#### [Problem statement]
Copy every record exactly. Nothing may be skipped.

_ _ _ _ _

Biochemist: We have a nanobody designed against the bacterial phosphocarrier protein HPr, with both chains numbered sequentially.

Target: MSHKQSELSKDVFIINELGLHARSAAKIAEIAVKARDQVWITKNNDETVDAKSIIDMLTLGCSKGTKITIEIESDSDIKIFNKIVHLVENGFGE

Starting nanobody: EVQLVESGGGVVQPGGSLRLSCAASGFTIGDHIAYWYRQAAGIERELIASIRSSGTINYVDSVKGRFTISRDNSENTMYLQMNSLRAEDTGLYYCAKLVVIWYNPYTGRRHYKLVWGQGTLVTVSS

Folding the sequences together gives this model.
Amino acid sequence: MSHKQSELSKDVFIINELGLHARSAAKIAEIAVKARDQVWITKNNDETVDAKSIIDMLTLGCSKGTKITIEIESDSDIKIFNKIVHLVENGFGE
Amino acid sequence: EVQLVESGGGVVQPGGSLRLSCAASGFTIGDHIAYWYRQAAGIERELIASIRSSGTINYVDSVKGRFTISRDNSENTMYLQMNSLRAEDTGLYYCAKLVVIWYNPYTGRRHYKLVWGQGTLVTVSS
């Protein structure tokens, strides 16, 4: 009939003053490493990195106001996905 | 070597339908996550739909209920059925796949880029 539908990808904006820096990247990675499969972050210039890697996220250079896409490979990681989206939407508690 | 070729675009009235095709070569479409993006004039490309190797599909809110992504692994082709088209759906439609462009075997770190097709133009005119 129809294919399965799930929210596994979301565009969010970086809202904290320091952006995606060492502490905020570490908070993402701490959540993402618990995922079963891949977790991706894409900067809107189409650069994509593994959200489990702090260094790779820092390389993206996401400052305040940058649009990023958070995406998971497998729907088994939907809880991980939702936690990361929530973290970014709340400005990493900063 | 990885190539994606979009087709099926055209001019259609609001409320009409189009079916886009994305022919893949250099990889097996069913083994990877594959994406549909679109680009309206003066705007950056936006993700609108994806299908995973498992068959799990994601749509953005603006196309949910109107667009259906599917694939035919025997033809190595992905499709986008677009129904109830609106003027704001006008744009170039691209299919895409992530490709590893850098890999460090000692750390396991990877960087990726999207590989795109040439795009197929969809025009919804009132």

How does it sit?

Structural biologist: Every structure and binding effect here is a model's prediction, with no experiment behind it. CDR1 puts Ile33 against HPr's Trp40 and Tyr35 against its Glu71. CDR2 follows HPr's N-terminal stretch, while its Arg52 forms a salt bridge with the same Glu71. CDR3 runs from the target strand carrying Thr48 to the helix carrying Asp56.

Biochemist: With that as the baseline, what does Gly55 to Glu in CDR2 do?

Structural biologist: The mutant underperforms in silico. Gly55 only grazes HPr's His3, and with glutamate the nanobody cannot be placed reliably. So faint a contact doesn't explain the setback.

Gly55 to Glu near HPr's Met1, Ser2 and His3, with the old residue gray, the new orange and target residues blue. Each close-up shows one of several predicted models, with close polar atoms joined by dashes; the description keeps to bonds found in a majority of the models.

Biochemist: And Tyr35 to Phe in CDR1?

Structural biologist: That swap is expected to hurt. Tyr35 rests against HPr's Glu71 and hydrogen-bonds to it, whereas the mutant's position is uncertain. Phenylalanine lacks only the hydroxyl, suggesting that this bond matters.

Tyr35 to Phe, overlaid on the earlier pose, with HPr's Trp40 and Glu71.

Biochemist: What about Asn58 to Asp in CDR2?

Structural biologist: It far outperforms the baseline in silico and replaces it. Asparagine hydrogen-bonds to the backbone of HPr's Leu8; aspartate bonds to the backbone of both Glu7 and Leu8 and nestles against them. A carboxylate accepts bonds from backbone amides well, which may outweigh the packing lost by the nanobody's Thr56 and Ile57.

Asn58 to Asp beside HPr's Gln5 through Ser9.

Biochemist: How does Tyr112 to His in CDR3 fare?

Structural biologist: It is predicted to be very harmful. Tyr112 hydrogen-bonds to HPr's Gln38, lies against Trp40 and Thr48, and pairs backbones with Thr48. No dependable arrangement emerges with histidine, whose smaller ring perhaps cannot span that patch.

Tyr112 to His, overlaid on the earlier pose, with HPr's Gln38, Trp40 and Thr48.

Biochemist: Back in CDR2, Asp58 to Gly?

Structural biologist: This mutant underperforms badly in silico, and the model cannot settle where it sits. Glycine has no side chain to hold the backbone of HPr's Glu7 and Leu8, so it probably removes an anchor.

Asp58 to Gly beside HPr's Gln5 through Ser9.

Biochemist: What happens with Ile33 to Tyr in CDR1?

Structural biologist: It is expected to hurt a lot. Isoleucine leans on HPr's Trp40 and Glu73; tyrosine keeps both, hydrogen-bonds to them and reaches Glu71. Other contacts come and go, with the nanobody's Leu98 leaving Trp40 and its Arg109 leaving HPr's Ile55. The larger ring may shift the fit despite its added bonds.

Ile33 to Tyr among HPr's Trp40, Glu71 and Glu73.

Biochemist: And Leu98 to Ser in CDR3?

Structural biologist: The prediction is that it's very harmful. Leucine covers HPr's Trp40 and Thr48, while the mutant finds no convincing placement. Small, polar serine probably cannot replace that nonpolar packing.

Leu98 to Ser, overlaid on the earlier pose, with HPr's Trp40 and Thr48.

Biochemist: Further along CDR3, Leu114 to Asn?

_ _ _ _ _

#### [Answer box]
Biochemist: We have a nanobody designed against the bacterial phosphocarrier protein HPr, with both chains numbered sequentially.

Target: MSHKQSELSKDVFIINELGLHARSAAKIAEIAVKARDQVWITKNNDETVDAKSIIDMLTLGCSKGTKITIEIESDSDIKIFNKIVHLVENGFGE

Starting nanobody: EVQLVESGGGVVQPGGSLRLSCAASGFTIGDHIAYWYRQAAGIERELIASIRSSGTINYVDSVKGRFTISRDNSENTMYLQMNSLRAEDTGLYYCAKLVVIWYNPYTGRRHYKLVWGQGTLVTVSS

Folding the sequences together gives this model.
Amino acid sequence: MSHKQSELSKDVFIINELGLHARSAAKIAEIAVKARDQVWITKNNDETVDAKSIIDMLTLGCSKGTKITIEIESDSDIKIFNKIVHLVENGFGE
Amino acid sequence: EVQLVESGGGVVQPGGSLRLSCAASGFTIGDHIAYWYRQAAGIERELIASIRSSGTINYVDSVKGRFTISRDNSENTMYLQMNSLRAEDTGLYYCAKLVVIWYNPYTGRRHYKLVWGQGTLVTVSS
């Protein structure tokens, strides 16, 4: 009939003053490493990195106001996905 | 070597339908996550739909209920059925796949880029 539908990808904006820096990247990675499969972050210039890697996220250079896409490979990681989206939407508690 | 070729675009009235095709070569479409993006004039490309190797599909809110992504692994082709088209759906439609462009075997770190097709133009005119 129809294919399965799930929210596994979301565009969010970086809202904290320091952006995606060492502490905020570490908070993402701490959540993402618990995922079963891949977790991706894409900067809107189409650069994509593994959200489990702090260094790779820092390389993206996401400052305040940058649009990023958070995406998971497998729907088994939907809880991980939702936690990361929530973290970014709340400005990493900063 | 990885190539994606979009087709099926055209001019259609609001409320009409189009079916886009994305022919893949250099990889097996069913083994990877594959994406549909679109680009309206003066705007950056936006993700609108994806299908995973498992068959799990994601749509953005603006196309949910109107667009259906599917694939035919025997033809190595992905499709986008677009129904109830609106003027704001006008744009170039691209299919895409992530490709590893850098890999460090000692750390396991990877960087990726999207590989795109040439795009197929969809025009919804009132």

How does it sit?

Structural biologist: Every structure and binding effect here is a model's prediction, with no experiment behind it. CDR1 puts Ile33 against HPr's Trp40 and Tyr35 against its Glu71. CDR2 follows HPr's N-terminal stretch, while its Arg52 forms a salt bridge with the same Glu71. CDR3 runs from the target strand carrying Thr48 to the helix carrying Asp56.

Biochemist: With that as the baseline, what does Gly55 to Glu in CDR2 do?

Structural biologist: The mutant underperforms in silico. Gly55 only grazes HPr's His3, and with glutamate the nanobody cannot be placed reliably. So faint a contact doesn't explain the setback.

Gly55 to Glu near HPr's Met1, Ser2 and His3, with the old residue gray, the new orange and target residues blue. Each close-up shows one of several predicted models, with close polar atoms joined by dashes; the description keeps to bonds found in a majority of the models.

Biochemist: And Tyr35 to Phe in CDR1?

Structural biologist: That swap is expected to hurt. Tyr35 rests against HPr's Glu71 and hydrogen-bonds to it, whereas the mutant's position is uncertain. Phenylalanine lacks only the hydroxyl, suggesting that this bond matters.

Tyr35 to Phe, overlaid on the earlier pose, with HPr's Trp40 and Glu71.

Biochemist: What about Asn58 to Asp in CDR2?

Structural biologist: It far outperforms the baseline in silico and replaces it. Asparagine hydrogen-bonds to the backbone of HPr's Leu8; aspartate bonds to the backbone of both Glu7 and Leu8 and nestles against them. A carboxylate accepts bonds from backbone amides well, which may outweigh the packing lost by the nanobody's Thr56 and Ile57.

Asn58 to Asp beside HPr's Gln5 through Ser9.

Biochemist: How does Tyr112 to His in CDR3 fare?

Structural biologist: It is predicted to be very harmful. Tyr112 hydrogen-bonds to HPr's Gln38, lies against Trp40 and Thr48, and pairs backbones with Thr48. No dependable arrangement emerges with histidine, whose smaller ring perhaps cannot span that patch.

Tyr112 to His, overlaid on the earlier pose, with HPr's Gln38, Trp40 and Thr48.

Biochemist: Back in CDR2, Asp58 to Gly?

Structural biologist: This mutant underperforms badly in silico, and the model cannot settle where it sits. Glycine has no side chain to hold the backbone of HPr's Glu7 and Leu8, so it probably removes an anchor.

Asp58 to Gly beside HPr's Gln5 through Ser9.

Biochemist: What happens with Ile33 to Tyr in CDR1?

Structural biologist: It is expected to hurt a lot. Isoleucine leans on HPr's Trp40 and Glu73; tyrosine keeps both, hydrogen-bonds to them and reaches Glu71. Other contacts come and go, with the nanobody's Leu98 leaving Trp40 and its Arg109 leaving HPr's Ile55. The larger ring may shift the fit despite its added bonds.

Ile33 to Tyr among HPr's Trp40, Glu71 and Glu73.

Biochemist: And Leu98 to Ser in CDR3?

Structural biologist: The prediction is that it's very harmful. Leucine covers HPr's Trp40 and Thr48, while the mutant finds no convincing placement. Small, polar serine probably cannot replace that nonpolar packing.

Leu98 to Ser, overlaid on the earlier pose, with HPr's Trp40 and Thr48.

Biochemist: Further along CDR3, Leu114 to Asn?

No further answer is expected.